**Data excerpts:**
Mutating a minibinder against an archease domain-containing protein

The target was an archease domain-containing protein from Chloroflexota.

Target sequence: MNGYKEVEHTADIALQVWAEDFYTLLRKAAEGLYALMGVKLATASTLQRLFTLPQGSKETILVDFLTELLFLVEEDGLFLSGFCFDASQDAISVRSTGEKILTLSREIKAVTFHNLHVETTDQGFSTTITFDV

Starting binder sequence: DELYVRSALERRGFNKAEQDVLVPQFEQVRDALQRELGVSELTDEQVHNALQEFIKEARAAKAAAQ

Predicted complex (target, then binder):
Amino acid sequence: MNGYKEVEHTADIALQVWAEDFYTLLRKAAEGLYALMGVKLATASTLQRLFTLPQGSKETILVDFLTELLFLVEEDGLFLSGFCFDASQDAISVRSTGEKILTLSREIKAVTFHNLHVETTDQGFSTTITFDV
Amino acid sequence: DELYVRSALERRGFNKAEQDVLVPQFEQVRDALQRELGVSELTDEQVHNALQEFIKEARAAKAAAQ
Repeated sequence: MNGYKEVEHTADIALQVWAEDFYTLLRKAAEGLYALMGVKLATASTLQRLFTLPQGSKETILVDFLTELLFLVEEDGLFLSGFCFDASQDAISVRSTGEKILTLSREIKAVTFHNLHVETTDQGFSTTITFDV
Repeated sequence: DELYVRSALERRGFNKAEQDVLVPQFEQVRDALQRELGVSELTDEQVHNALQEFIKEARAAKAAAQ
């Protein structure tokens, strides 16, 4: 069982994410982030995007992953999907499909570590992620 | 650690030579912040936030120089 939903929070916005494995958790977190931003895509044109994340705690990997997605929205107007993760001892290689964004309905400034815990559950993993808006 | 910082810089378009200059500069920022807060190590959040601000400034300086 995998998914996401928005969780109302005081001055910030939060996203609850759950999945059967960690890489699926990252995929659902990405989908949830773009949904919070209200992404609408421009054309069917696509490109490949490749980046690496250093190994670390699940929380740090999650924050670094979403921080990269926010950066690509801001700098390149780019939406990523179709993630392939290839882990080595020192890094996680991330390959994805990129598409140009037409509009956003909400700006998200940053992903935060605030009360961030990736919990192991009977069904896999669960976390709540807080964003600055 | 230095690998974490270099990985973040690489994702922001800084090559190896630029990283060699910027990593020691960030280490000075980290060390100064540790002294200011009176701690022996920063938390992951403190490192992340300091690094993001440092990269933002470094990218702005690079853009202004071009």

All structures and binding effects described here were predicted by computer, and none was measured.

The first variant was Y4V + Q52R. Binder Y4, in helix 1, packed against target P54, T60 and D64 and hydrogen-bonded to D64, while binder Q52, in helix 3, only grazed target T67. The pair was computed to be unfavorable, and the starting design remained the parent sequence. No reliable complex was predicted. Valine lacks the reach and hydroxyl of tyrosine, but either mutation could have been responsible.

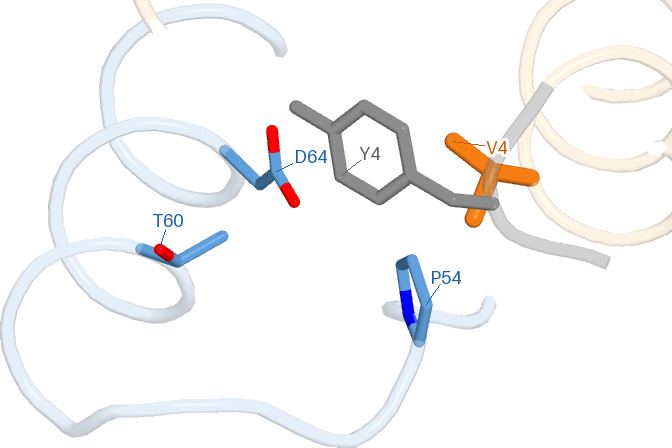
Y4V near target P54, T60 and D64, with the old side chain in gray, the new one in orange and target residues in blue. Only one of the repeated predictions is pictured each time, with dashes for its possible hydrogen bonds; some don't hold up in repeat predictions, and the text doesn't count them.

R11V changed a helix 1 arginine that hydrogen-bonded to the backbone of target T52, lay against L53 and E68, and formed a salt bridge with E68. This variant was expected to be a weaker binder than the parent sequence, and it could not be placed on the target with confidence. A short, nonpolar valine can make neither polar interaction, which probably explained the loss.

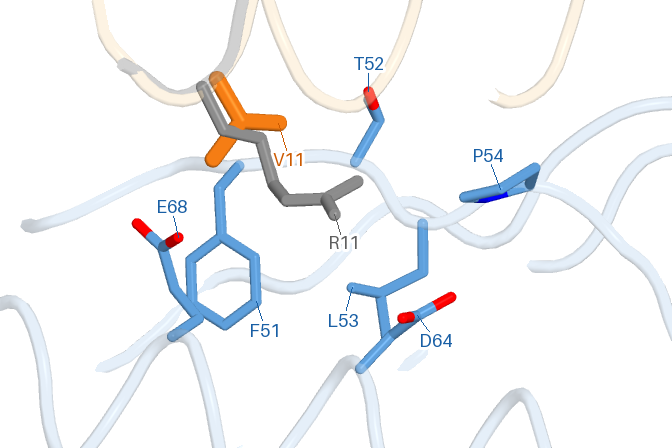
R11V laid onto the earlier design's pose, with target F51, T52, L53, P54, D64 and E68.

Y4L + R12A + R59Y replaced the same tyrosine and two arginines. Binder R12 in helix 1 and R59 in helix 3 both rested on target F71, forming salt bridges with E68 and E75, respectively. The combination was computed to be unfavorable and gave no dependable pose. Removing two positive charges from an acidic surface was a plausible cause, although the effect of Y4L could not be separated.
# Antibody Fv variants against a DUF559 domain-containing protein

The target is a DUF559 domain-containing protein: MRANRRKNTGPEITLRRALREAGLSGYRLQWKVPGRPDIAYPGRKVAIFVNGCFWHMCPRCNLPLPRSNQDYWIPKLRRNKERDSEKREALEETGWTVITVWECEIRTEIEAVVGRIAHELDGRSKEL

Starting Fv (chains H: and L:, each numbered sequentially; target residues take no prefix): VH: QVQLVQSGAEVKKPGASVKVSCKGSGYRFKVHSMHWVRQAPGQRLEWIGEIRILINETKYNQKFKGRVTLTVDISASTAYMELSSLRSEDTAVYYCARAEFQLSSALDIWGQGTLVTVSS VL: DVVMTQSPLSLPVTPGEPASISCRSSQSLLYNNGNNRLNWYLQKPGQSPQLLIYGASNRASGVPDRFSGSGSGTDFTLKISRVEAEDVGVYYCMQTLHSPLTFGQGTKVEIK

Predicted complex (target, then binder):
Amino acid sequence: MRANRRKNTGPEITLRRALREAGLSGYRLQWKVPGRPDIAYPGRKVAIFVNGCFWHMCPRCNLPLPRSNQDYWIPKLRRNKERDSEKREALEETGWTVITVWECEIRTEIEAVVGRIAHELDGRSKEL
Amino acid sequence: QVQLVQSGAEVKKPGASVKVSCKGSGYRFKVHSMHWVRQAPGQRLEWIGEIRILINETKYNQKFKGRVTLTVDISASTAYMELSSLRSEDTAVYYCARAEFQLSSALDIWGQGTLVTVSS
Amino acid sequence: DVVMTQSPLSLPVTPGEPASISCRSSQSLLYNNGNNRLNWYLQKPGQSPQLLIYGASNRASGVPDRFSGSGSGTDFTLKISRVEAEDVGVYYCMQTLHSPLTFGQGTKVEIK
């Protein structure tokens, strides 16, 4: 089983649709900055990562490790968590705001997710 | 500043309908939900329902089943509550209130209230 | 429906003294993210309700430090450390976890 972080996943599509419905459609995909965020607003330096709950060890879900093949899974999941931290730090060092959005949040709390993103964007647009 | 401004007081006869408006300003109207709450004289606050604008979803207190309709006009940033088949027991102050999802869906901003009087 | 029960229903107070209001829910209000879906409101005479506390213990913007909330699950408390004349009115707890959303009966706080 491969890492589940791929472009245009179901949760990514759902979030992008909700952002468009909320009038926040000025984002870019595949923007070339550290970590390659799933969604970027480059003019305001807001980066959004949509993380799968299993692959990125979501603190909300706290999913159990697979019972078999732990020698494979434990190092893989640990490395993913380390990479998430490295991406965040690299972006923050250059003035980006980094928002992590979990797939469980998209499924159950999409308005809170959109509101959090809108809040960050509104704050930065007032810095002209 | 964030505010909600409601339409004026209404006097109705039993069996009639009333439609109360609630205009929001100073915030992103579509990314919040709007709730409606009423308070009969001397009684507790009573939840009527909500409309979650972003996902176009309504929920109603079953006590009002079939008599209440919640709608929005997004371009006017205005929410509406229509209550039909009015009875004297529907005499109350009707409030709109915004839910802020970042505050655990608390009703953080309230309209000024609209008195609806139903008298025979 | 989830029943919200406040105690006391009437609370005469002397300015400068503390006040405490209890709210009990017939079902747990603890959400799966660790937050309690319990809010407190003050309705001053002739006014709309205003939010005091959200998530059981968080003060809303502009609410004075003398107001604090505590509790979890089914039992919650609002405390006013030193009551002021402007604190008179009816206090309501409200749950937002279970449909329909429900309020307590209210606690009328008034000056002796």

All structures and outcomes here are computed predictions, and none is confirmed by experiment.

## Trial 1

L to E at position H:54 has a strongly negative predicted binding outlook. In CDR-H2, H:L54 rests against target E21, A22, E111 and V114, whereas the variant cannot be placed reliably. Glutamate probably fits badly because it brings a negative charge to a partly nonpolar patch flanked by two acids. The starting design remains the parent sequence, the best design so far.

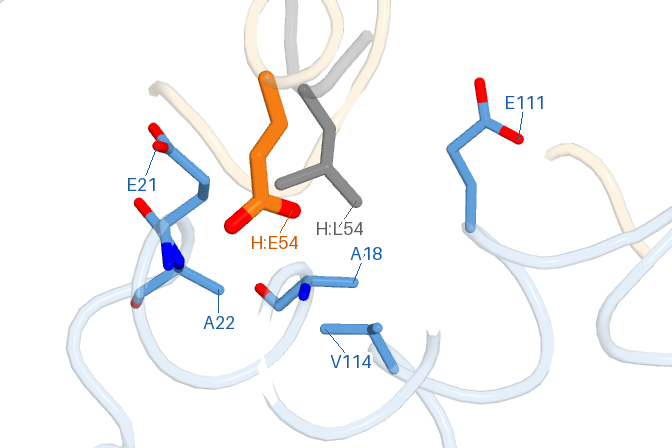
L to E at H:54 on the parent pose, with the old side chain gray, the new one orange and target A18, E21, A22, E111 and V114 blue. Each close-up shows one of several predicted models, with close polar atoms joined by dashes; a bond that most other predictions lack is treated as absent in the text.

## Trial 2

**Assignment:** Print all entries exactly. The images do not belong in the copy.

**Written reply:**
Mutating a minibinder against an archease domain-containing protein

The target was an archease domain-containing protein from Chloroflexota.

Target sequence: MNGYKEVEHTADIALQVWAEDFYTLLRKAAEGLYALMGVKLATASTLQRLFTLPQGSKETILVDFLTELLFLVEEDGLFLSGFCFDASQDAISVRSTGEKILTLSREIKAVTFHNLHVETTDQGFSTTITFDV

Starting binder sequence: DELYVRSALERRGFNKAEQDVLVPQFEQVRDALQRELGVSELTDEQVHNALQEFIKEARAAKAAAQ

Predicted complex (target, then binder):
Amino acid sequence: MNGYKEVEHTADIALQVWAEDFYTLLRKAAEGLYALMGVKLATASTLQRLFTLPQGSKETILVDFLTELLFLVEEDGLFLSGFCFDASQDAISVRSTGEKILTLSREIKAVTFHNLHVETTDQGFSTTITFDV
Amino acid sequence: DELYVRSALERRGFNKAEQDVLVPQFEQVRDALQRELGVSELTDEQVHNALQEFIKEARAAKAAAQ
Repeated sequence: MNGYKEVEHTADIALQVWAEDFYTLLRKAAEGLYALMGVKLATASTLQRLFTLPQGSKETILVDFLTELLFLVEEDGLFLSGFCFDASQDAISVRSTGEKILTLSREIKAVTFHNLHVETTDQGFSTTITFDV
Repeated sequence: DELYVRSALERRGFNKAEQDVLVPQFEQVRDALQRELGVSELTDEQVHNALQEFIKEARAAKAAAQ
């Protein structure tokens, strides 16, 4: 069982994410982030995007992953999907499909570590992620 | 650690030579912040936030120089 939903929070916005494995958790977190931003895509044109994340705690990997997605929205107007993760001892290689964004309905400034815990559950993993808006 | 910082810089378009200059500069920022807060190590959040601000400034300086 995998998914996401928005969780109302005081001055910030939060996203609850759950999945059967960690890489699926990252995929659902990405989908949830773009949904919070209200992404609408421009054309069917696509490109490949490749980046690496250093190994670390699940929380740090999650924050670094979403921080990269926010950066690509801001700098390149780019939406990523179709993630392939290839882990080595020192890094996680991330390959994805990129598409140009037409509009956003909400700006998200940053992903935060605030009360961030990736919990192991009977069904896999669960976390709540807080964003600055 | 230095690998974490270099990985973040690489994702922001800084090559190896630029990283060699910027990593020691960030280490000075980290060390100064540790002294200011009176701690022996920063938390992951403190490192992340300091690094993001440092990269933002470094990218702005690079853009202004071009």

All structures and binding effects described here were predicted by computer, and none was measured.

The first variant was Y4V + Q52R. Binder Y4, in helix 1, packed against target P54, T60 and D64 and hydrogen-bonded to D64, while binder Q52, in helix 3, only grazed target T67. The pair was computed to be unfavorable, and the starting design remained the parent sequence. No reliable complex was predicted. Valine lacks the reach and hydroxyl of tyrosine, but either mutation could have been responsible.

Y4V near target P54, T60 and D64, with the old side chain in gray, the new one in orange and target residues in blue. Only one of the repeated predictions is pictured each time, with dashes for its possible hydrogen bonds; some don't hold up in repeat predictions, and the text doesn't count them.

R11V changed a helix 1 arginine that hydrogen-bonded to the backbone of target T52, lay against L53 and E68, and formed a salt bridge with E68. This variant was expected to be a weaker binder than the parent sequence, and it could not be placed on the target with confidence. A short, nonpolar valine can make neither polar interaction, which probably explained the loss.

R11V laid onto the earlier design's pose, with target F51, T52, L53, P54, D64 and E68.

Y4L + R12A + R59Y replaced the same tyrosine and two arginines. Binder R12 in helix 1 and R59 in helix 3 both rested on target F71, forming salt bridges with E68 and E75, respectively. The combination was computed to be unfavorable and gave no dependable pose. Removing two positive charges from an acidic surface was a plausible cause, although the effect of Y4L could not be separated.
# Antibody Fv variants against a DUF559 domain-containing protein

The target is a DUF559 domain-containing protein: MRANRRKNTGPEITLRRALREAGLSGYRLQWKVPGRPDIAYPGRKVAIFVNGCFWHMCPRCNLPLPRSNQDYWIPKLRRNKERDSEKREALEETGWTVITVWECEIRTEIEAVVGRIAHELDGRSKEL

Starting Fv (chains H: and L:, each numbered sequentially; target residues take no prefix): VH: QVQLVQSGAEVKKPGASVKVSCKGSGYRFKVHSMHWVRQAPGQRLEWIGEIRILINETKYNQKFKGRVTLTVDISASTAYMELSSLRSEDTAVYYCARAEFQLSSALDIWGQGTLVTVSS VL: DVVMTQSPLSLPVTPGEPASISCRSSQSLLYNNGNNRLNWYLQKPGQSPQLLIYGASNRASGVPDRFSGSGSGTDFTLKISRVEAEDVGVYYCMQTLHSPLTFGQGTKVEIK

Predicted complex (target, then binder):
Amino acid sequence: MRANRRKNTGPEITLRRALREAGLSGYRLQWKVPGRPDIAYPGRKVAIFVNGCFWHMCPRCNLPLPRSNQDYWIPKLRRNKERDSEKREALEETGWTVITVWECEIRTEIEAVVGRIAHELDGRSKEL
Amino acid sequence: QVQLVQSGAEVKKPGASVKVSCKGSGYRFKVHSMHWVRQAPGQRLEWIGEIRILINETKYNQKFKGRVTLTVDISASTAYMELSSLRSEDTAVYYCARAEFQLSSALDIWGQGTLVTVSS
Amino acid sequence: DVVMTQSPLSLPVTPGEPASISCRSSQSLLYNNGNNRLNWYLQKPGQSPQLLIYGASNRASGVPDRFSGSGSGTDFTLKISRVEAEDVGVYYCMQTLHSPLTFGQGTKVEIK
């Protein structure tokens, strides 16, 4: 089983649709900055990562490790968590705001997710 | 500043309908939900329902089943509550209130209230 | 429906003294993210309700430090450390976890 972080996943599509419905459609995909965020607003330096709950060890879900093949899974999941931290730090060092959005949040709390993103964007647009 | 401004007081006869408006300003109207709450004289606050604008979803207190309709006009940033088949027991102050999802869906901003009087 | 029960229903107070209001829910209000879906409101005479506390213990913007909330699950408390004349009115707890959303009966706080 491969890492589940791929472009245009179901949760990514759902979030992008909700952002468009909320009038926040000025984002870019595949923007070339550290970590390659799933969604970027480059003019305001807001980066959004949509993380799968299993692959990125979501603190909300706290999913159990697979019972078999732990020698494979434990190092893989640990490395993913380390990479998430490295991406965040690299972006923050250059003035980006980094928002992590979990797939469980998209499924159950999409308005809170959109509101959090809108809040960050509104704050930065007032810095002209 | 964030505010909600409601339409004026209404006097109705039993069996009639009333439609109360609630205009929001100073915030992103579509990314919040709007709730409606009423308070009969001397009684507790009573939840009527909500409309979650972003996902176009309504929920109603079953006590009002079939008599209440919640709608929005997004371009006017205005929410509406229509209550039909009015009875004297529907005499109350009707409030709109915004839910802020970042505050655990608390009703953080309230309209000024609209008195609806139903008298025979 | 989830029943919200406040105690006391009437609370005469002397300015400068503390006040405490209890709210009990017939079902747990603890959400799966660790937050309690319990809010407190003050309705001053002739006014709309205003939010005091959200998530059981968080003060809303502009609410004075003398107001604090505590509790979890089914039992919650609002405390006013030193009551002021402007604190008179009816206090309501409200749950937002279970449909329909429900309020307590209210606690009328008034000056002796």

All structures and outcomes here are computed predictions, and none is confirmed by experiment.

## Trial 1

L to E at position H:54 has a strongly negative predicted binding outlook. In CDR-H2, H:L54 rests against target E21, A22, E111 and V114, whereas the variant cannot be placed reliably. Glutamate probably fits badly because it brings a negative charge to a partly nonpolar patch flanked by two acids. The starting design remains the parent sequence, the best design so far.

L to E at H:54 on the parent pose, with the old side chain gray, the new one orange and target A18, E21, A22, E111 and V114 blue. Each close-up shows one of several predicted models, with close polar atoms joined by dashes; a bond that most other predictions lack is treated as absent in the text.

## Trial 2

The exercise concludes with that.